Some companies conduct such studies on their own volition, but most do not. Also, many products are registered on the basis of toxicity testing of the active ingredient in a pesticide. So-called “inert ingredients” are neither listed on the label nor tested for honey bee toxicity. Thus, some formulations, with active ingredients that are supposedly innocuous to honey bees, kill bees on contact or when taken back to the hive and introduced into the colony food chain. Products that are tank mixed may produce synergistic effects many times more toxic then the individual products, alone, but the tank mixes are not tested for bee toxicity. Label statements can fail to relate the true toxicity of their products to honey bees.
The best way to protect honey bees from damage by pesticides is to keep them from being exposed. Very infrequently do pesticides enter the hive directly. However, on warm to hot evenings very large groups of honey bees can be clustered on the fronts of beehives and are very susceptible to being hit by applications from directly overhead or from pesticide drift. Better attention to local hive conditions by applicators can reduce those problems.
Most honey bees and their food are contaminated by applications through which the pollen foragers fly or by residual products on floral parts (especially pollen) or foliage. Surface contaminated bees will add pesticide to their pollen loads.

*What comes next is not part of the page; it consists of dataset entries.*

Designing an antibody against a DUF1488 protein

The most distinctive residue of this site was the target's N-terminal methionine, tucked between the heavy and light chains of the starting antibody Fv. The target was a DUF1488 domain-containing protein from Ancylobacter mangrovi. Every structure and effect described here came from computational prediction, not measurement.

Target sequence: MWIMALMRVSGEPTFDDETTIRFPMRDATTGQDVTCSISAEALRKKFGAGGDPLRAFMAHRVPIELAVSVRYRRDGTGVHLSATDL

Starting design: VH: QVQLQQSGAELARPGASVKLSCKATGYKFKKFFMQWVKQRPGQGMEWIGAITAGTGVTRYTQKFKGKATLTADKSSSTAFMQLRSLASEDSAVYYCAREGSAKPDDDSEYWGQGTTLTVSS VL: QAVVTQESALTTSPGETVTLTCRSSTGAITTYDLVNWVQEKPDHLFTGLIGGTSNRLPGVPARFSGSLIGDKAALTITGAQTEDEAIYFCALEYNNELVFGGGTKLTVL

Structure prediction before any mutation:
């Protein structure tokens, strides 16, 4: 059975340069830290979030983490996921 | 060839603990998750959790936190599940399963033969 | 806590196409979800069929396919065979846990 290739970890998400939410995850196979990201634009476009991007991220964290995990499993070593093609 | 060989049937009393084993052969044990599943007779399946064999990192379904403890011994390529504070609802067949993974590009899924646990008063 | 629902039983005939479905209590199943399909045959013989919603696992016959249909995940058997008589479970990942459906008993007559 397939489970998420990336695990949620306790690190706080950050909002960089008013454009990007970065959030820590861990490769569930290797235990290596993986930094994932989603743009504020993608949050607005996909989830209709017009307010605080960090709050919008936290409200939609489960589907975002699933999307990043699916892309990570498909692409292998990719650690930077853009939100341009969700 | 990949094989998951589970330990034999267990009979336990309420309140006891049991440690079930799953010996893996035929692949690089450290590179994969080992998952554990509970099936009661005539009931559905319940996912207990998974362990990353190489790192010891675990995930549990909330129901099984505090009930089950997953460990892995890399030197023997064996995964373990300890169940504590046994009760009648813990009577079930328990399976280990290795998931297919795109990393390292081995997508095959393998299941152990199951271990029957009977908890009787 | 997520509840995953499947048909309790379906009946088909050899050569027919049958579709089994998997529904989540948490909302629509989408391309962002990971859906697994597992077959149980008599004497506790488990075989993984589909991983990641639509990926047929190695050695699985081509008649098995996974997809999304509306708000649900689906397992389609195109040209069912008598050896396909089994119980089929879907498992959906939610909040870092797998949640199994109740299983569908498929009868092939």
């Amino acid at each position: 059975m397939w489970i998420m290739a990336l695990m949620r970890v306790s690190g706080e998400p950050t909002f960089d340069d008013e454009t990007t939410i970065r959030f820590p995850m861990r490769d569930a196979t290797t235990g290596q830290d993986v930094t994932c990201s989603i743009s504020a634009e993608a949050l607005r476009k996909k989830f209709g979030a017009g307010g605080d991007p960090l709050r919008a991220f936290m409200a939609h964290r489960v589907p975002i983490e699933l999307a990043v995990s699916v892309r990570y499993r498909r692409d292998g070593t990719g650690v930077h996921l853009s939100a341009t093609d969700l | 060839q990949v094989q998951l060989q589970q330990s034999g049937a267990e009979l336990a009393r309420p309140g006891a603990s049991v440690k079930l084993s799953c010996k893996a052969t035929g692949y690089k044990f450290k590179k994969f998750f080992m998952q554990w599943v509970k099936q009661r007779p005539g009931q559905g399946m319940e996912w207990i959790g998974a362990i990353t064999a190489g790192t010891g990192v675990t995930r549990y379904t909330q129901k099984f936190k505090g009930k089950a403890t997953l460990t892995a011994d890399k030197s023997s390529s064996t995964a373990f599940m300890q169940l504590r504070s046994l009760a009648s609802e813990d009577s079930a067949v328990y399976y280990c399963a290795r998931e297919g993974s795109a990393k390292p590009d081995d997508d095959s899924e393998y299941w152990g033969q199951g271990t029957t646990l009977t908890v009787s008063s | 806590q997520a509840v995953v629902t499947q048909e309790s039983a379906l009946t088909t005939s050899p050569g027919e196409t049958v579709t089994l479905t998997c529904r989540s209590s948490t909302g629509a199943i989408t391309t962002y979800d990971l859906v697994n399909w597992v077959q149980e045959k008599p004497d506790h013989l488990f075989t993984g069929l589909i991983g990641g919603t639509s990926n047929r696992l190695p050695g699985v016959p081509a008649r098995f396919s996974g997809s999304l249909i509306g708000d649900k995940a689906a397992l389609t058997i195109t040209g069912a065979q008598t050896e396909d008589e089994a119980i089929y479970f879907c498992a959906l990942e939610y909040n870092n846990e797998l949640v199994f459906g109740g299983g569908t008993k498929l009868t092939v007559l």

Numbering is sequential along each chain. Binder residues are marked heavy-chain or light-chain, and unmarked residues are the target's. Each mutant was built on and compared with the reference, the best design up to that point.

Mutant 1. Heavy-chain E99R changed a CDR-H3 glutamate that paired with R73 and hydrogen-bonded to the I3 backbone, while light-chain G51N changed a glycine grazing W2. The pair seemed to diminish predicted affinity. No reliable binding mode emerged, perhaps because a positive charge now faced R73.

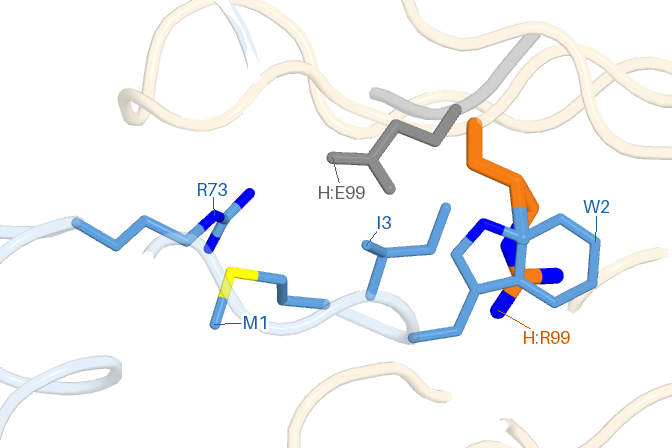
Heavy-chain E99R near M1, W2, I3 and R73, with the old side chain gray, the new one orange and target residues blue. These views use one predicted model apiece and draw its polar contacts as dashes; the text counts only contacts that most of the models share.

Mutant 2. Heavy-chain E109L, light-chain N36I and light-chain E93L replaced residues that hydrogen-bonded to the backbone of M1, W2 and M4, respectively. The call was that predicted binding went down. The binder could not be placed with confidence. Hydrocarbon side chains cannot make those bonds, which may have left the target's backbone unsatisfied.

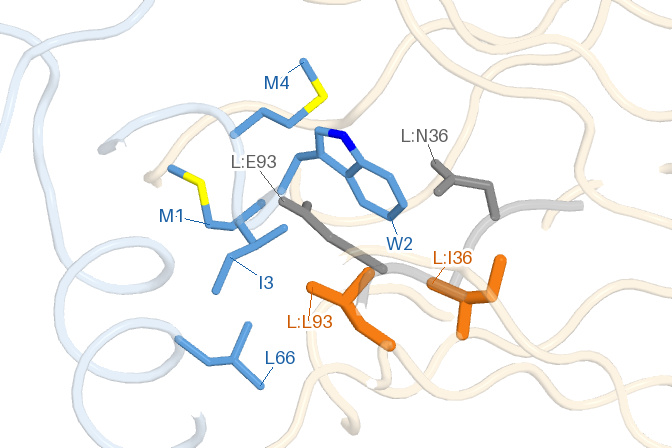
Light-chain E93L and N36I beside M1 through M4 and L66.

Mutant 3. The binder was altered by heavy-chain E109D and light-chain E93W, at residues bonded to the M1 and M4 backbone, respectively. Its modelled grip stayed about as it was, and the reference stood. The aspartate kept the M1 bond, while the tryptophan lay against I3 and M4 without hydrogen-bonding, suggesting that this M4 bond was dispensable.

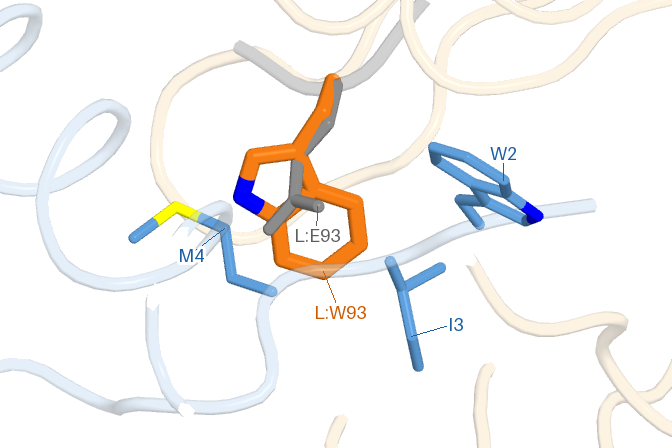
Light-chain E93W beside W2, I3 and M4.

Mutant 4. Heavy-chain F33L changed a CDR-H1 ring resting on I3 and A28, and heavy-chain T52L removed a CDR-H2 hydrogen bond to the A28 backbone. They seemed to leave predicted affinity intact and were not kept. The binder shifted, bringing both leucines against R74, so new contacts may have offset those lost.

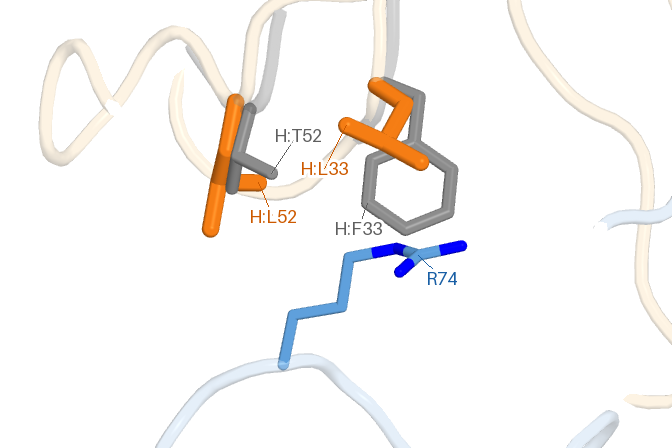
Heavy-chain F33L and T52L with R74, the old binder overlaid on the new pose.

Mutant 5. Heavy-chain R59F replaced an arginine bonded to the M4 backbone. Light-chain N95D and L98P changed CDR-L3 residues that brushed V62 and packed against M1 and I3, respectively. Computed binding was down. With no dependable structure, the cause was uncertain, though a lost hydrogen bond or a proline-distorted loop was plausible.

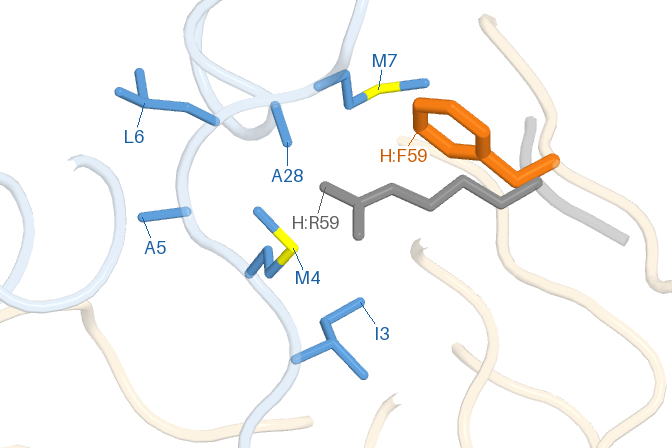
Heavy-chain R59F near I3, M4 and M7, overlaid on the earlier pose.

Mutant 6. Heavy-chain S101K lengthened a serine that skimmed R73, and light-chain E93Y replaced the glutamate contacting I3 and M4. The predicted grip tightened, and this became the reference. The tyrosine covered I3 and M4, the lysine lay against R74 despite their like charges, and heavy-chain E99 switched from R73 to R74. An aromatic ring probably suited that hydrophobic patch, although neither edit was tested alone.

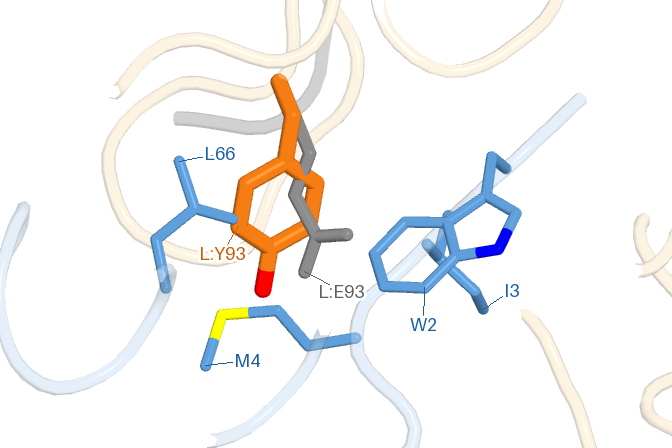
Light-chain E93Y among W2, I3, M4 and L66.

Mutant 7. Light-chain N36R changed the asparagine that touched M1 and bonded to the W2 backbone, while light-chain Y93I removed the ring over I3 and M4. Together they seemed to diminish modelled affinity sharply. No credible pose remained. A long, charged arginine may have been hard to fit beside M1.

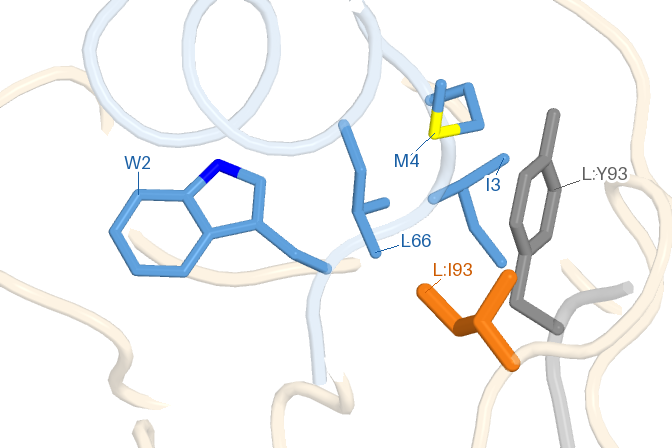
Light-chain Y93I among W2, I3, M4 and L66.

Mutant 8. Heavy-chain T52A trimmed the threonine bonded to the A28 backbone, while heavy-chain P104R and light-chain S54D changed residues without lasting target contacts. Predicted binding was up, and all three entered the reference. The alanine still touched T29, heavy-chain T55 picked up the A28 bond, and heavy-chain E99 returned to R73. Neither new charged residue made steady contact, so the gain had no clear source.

Contaminated pollen can be returned to the hive. Most pesticides are lipophilic, so they blend chemically with the hydrocarbons in beeswax and the exoskeletons of honey bees. They also become blended with the lipids in the outer layer of pollen grains. Thus, beeswax and pollens exchange contaminants.
To prevent negative effects of pes-ticides of all types, do not apply them to blooming plants upon which bees are foraging. Evening or night applications of short residual materials, in areas where bees are foraging, will greatly reduce negative effects on bees. What about fungicides that are routinely applied during bloom? Again, proper timing of such applications can be significant. For example, given good flight conditions, pollen foragers will remove nearly all of the day‟s melon pollen by mid-morning and almond pollen by mid-afternoon. Fungicides applied to almonds from late afternoon until very early the next morning will contaminate pollen or pollen foragers much less than fungicides applied early-morning to mid-afternoon. Concerns about fungicide-induced failure of pupae to emerge as adult bees could be greatly reduced. The least exposure to pesticides is best for the bees.